Tuesday, 24 December 2013

4 Steps to Understanding

By Aine Belton

In recent years I’ve done a lot of traveling and spent extended periods in new communities (currently in Bali).


I’ve had many amazing experiences, met many wonderful people and shared many magic moments.


Being in all new and often transient environments has also been challenging at times, and always an opportunity for greater self-awareness, being true to myself whilst remaining open, enhancing understanding, etc.

It’s been interesting to witness the different ways people that don’t know someone receive them initially.
Anyone you don’t know is a blank slate for projection.
  • When you meet someone new are you perceiving them through clean eyes and an open-heart?
  • Are you deciding things about them before you know anything about them?
  • Are you witnessing their light or finding fault?
  • Are you coming from a desire to love or one to judge?
As I share on twitter:
Be mindful what you decide about someone you don’t know, for it will invariably reveal less of them and more of you.
Even with someone you do think you know well, how much are you seeing them in the light of truth and understanding?

If we’re globally to move to experiencing more loving communities, we obviously need to be more open, accepting and understanding – beginning with ourselves, our families, our relationships, rippling out to wider community circles.

I covered about self-acceptance in my previous piece on Radical Self-Acceptance at this link.

Understanding is obviously most challenging when there’s something you feel at odds with, perhaps something that feels painful, confusing, offensive, in-congruent with your principles, etc.

Below I look at 4 steps for understanding in reference to something you perhaps dislike and find hard to understand.

4 Steps to Understanding

Please note, with the steps below, attempting to understand something you don’t understand may feel like you are making it up (you’ll know what I mean when you do the steps).

That’s OK, for it’s the process that shifts things in itself. We are making up the story of our experience anyway. This process helps you reflect and open to more understanding, however you enter the process.

1) With the person in mind you are seeking to understand in terms of something that feels discordant to you, ask yourself why you think they did what they did. When you ask this question initially a negative intention may come to mind (they were
 being controlling/spiteful/judgmental/arrogant/unkind/selfish/jealous, etc.), or perhaps not.

2) Ask the question again seeking deeper whys beyond the initial why. If they acted seemingly unkindly because they were judgmental, for example, why were they judgmental? Perhaps they were judgmental because they were feeling insecure, threatened, angry, in pain, jealous, etc. Perhaps they were judgmental because they were projecting their self-dislike on to you. Perhaps they are very hard on themselves and in pain about that. Perhaps they were criticized and made wrong during their childhood. Perhaps by making you wrong they experienced a sense of relief from their own shame temporarily, etc.
If you keep asking why you will begin to experience an opening, lighter perspectives, a sense of understanding, and a ‘luminous intent’ that may exist beneath any more seeming negative ones. You will begin to open to more compassion and broader view-points.
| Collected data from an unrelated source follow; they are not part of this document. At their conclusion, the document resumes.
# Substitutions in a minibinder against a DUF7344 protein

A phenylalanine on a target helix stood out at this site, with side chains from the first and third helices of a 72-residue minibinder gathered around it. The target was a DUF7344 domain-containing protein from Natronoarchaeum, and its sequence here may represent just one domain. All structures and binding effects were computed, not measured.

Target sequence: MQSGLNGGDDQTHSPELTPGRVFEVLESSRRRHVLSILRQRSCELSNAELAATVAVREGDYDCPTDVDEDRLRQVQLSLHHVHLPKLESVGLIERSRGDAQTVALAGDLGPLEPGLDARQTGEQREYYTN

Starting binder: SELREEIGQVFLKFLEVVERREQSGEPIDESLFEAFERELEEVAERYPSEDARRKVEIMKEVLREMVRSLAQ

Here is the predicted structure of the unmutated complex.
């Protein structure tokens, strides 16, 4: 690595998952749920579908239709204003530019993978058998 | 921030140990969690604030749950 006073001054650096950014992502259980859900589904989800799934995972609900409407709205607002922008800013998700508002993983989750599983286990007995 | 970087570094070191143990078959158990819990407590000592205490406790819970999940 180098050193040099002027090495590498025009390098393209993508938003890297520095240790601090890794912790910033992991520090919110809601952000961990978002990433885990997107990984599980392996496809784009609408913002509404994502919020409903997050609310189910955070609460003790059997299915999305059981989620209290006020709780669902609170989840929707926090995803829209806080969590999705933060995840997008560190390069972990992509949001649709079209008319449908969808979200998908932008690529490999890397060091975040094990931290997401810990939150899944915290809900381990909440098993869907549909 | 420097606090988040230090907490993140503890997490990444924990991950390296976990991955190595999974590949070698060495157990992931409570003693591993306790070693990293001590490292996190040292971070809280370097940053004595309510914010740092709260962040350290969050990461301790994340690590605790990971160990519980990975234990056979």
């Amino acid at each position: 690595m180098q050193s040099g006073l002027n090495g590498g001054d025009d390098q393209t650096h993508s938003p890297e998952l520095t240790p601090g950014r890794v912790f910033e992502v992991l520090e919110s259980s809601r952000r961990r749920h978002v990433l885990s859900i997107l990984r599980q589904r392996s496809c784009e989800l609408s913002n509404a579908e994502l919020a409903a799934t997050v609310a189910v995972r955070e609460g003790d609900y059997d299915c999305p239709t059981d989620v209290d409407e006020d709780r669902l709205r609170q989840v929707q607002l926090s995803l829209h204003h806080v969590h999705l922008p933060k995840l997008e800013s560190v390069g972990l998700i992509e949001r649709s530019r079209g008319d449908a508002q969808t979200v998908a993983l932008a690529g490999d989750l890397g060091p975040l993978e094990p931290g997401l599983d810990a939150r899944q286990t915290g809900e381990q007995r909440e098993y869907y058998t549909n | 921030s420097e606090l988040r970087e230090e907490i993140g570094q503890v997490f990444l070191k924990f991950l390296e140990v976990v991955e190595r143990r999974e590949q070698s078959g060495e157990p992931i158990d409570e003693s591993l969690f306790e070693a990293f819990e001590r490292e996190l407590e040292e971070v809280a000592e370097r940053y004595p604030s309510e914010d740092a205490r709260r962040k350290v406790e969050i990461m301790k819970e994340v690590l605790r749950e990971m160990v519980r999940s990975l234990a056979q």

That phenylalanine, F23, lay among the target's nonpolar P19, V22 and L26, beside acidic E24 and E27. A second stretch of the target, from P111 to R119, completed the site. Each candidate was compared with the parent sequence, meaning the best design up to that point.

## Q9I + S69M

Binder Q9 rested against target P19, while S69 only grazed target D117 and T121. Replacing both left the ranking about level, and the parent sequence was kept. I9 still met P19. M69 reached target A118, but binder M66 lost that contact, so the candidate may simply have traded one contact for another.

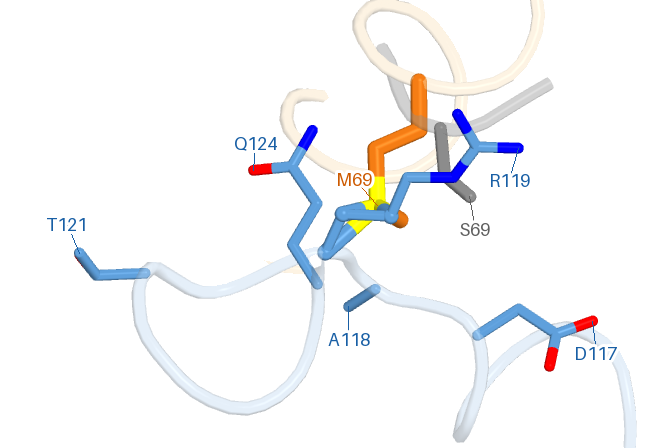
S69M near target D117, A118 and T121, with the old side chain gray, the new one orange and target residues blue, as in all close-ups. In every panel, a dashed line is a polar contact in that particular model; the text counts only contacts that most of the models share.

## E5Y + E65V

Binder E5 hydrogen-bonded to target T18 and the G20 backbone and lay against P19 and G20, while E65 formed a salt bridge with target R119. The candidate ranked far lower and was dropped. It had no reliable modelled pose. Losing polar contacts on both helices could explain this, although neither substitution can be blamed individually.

3) Why did YOU create or allow the experience? This is the most important question. Taking responsibility creates freedom and empowerment. What limiting belief about yourself or others might this experience reflect, for example? What attitude, pattern, or story? Is it symptomatic of low self-worth? Is it a hidden shadow aspect within you being projected and coming at you from the outside (when, for example, have you demonstrated the same ‘negative’ quality to yourself or another that you may not have forgiven yourself for and are hence judging in another)? Is it a victim story? Perhaps it’s a challenge with a gift that will help you develop greater strength, compassion, resolve, healing, self-love, forgiveness, discernment, etc.
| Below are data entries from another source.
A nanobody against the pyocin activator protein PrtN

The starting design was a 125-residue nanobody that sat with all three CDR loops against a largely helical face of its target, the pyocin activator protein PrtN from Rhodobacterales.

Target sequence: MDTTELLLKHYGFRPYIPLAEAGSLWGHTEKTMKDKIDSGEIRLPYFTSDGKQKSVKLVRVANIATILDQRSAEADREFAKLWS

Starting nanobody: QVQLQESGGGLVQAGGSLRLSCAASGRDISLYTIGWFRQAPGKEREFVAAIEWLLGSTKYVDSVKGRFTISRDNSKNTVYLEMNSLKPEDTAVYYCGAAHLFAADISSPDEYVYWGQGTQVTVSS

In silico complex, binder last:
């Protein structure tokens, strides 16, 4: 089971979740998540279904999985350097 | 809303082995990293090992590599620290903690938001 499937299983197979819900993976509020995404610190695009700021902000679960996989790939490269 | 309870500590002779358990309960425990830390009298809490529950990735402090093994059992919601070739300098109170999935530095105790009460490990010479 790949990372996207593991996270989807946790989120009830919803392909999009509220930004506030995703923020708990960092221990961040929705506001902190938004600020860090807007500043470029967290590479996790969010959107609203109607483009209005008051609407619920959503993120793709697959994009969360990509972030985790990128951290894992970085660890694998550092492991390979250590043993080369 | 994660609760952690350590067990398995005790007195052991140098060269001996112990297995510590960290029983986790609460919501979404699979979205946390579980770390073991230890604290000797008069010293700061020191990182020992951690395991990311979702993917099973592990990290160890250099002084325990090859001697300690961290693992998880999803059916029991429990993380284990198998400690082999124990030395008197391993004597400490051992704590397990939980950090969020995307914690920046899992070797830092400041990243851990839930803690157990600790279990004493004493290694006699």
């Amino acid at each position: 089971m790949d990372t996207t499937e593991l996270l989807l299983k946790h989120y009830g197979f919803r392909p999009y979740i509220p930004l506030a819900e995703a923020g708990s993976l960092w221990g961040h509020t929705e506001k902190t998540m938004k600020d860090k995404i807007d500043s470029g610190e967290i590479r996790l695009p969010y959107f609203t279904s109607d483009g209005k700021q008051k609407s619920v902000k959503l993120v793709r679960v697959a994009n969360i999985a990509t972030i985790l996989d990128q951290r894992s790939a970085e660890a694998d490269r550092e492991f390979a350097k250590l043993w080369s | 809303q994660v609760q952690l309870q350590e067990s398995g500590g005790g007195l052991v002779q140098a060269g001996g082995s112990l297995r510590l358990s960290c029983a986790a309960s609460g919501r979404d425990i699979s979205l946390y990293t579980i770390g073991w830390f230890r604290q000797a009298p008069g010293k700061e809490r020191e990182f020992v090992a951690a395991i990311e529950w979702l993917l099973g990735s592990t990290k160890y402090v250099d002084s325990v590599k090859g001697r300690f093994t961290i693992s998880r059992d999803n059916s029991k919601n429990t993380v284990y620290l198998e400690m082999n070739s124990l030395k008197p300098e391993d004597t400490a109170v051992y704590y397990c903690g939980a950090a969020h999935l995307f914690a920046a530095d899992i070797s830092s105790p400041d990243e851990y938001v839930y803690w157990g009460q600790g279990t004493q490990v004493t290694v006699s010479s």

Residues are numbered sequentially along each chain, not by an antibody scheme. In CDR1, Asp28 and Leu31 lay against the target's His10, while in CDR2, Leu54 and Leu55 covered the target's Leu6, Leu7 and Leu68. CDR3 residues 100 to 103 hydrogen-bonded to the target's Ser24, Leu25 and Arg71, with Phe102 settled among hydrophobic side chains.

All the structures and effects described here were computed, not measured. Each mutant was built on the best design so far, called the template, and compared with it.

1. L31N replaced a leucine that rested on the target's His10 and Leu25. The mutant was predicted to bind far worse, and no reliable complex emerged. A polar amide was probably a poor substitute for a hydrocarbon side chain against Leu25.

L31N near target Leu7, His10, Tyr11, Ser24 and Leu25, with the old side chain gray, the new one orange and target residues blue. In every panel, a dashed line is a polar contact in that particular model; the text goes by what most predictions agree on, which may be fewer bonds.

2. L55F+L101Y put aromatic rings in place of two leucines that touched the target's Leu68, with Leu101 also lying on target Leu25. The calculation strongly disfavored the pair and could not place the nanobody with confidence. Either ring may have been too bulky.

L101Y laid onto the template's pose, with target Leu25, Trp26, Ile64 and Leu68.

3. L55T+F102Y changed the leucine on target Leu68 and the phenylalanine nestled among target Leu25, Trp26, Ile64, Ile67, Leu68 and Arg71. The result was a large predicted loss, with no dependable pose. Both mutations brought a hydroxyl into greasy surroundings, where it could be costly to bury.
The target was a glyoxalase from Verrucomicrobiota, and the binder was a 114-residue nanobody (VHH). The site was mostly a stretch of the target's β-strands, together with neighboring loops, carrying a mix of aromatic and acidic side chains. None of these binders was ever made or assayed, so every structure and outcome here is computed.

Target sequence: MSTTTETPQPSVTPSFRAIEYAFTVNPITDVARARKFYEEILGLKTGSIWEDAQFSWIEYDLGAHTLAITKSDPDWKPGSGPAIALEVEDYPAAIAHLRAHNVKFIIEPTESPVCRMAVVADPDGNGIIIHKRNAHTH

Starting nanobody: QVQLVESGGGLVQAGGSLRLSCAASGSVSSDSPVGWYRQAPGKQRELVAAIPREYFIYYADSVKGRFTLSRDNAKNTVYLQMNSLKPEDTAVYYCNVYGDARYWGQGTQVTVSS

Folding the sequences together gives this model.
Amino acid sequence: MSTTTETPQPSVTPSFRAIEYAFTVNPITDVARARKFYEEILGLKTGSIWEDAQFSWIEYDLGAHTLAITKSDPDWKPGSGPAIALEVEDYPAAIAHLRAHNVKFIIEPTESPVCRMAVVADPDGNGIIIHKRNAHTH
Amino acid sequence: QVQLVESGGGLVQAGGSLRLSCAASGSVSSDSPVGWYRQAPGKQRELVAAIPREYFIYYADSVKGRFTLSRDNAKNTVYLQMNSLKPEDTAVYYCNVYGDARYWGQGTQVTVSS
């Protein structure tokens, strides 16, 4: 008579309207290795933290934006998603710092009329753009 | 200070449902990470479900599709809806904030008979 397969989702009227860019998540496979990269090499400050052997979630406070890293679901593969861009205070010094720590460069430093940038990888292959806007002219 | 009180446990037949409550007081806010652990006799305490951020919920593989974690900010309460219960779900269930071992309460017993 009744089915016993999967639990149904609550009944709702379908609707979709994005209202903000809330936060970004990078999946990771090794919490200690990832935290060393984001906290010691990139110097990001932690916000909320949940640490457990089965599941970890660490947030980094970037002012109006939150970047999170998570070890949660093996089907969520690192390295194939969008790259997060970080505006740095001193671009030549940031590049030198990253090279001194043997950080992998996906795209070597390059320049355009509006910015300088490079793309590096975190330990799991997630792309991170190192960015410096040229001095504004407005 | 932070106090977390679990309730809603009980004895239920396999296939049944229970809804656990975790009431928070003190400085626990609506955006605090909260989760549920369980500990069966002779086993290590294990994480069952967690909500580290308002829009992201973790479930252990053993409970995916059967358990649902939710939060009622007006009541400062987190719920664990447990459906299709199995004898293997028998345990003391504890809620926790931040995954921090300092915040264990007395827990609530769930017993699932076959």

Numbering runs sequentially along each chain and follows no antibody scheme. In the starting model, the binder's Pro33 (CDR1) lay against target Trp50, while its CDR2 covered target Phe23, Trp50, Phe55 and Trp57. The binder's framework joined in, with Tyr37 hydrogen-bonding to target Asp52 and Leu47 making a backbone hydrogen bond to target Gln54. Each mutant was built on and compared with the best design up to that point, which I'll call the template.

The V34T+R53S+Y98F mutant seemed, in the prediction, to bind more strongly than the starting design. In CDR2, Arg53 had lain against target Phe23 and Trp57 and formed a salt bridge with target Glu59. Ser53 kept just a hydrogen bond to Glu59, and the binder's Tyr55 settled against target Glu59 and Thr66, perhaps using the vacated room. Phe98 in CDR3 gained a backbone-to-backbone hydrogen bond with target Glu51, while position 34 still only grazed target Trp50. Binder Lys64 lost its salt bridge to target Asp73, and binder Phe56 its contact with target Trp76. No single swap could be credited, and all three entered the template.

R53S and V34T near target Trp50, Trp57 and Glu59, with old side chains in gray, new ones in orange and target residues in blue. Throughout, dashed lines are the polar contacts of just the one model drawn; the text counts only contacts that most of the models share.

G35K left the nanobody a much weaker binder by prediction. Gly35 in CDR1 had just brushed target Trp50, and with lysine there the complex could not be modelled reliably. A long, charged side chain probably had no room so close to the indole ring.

You may have no idea why, obviously, and that’s totally fine! Asking alone gets the focus back on you which in itself is valuable because…
The first place to make a change is within.
4) Accept and forgive yourself and the other person you may be having a challenge with understanding. Seek empathy, put yourself in their shoes, and understand there are deeper reasons.

Take responsibility and compassionately own any shadows, accept and forgive yourself for those, and allow any healing gift, be it deeper awareness or any other gift (greater self-love, letting go, freedom, strength, etc.) that wants to come through the experience.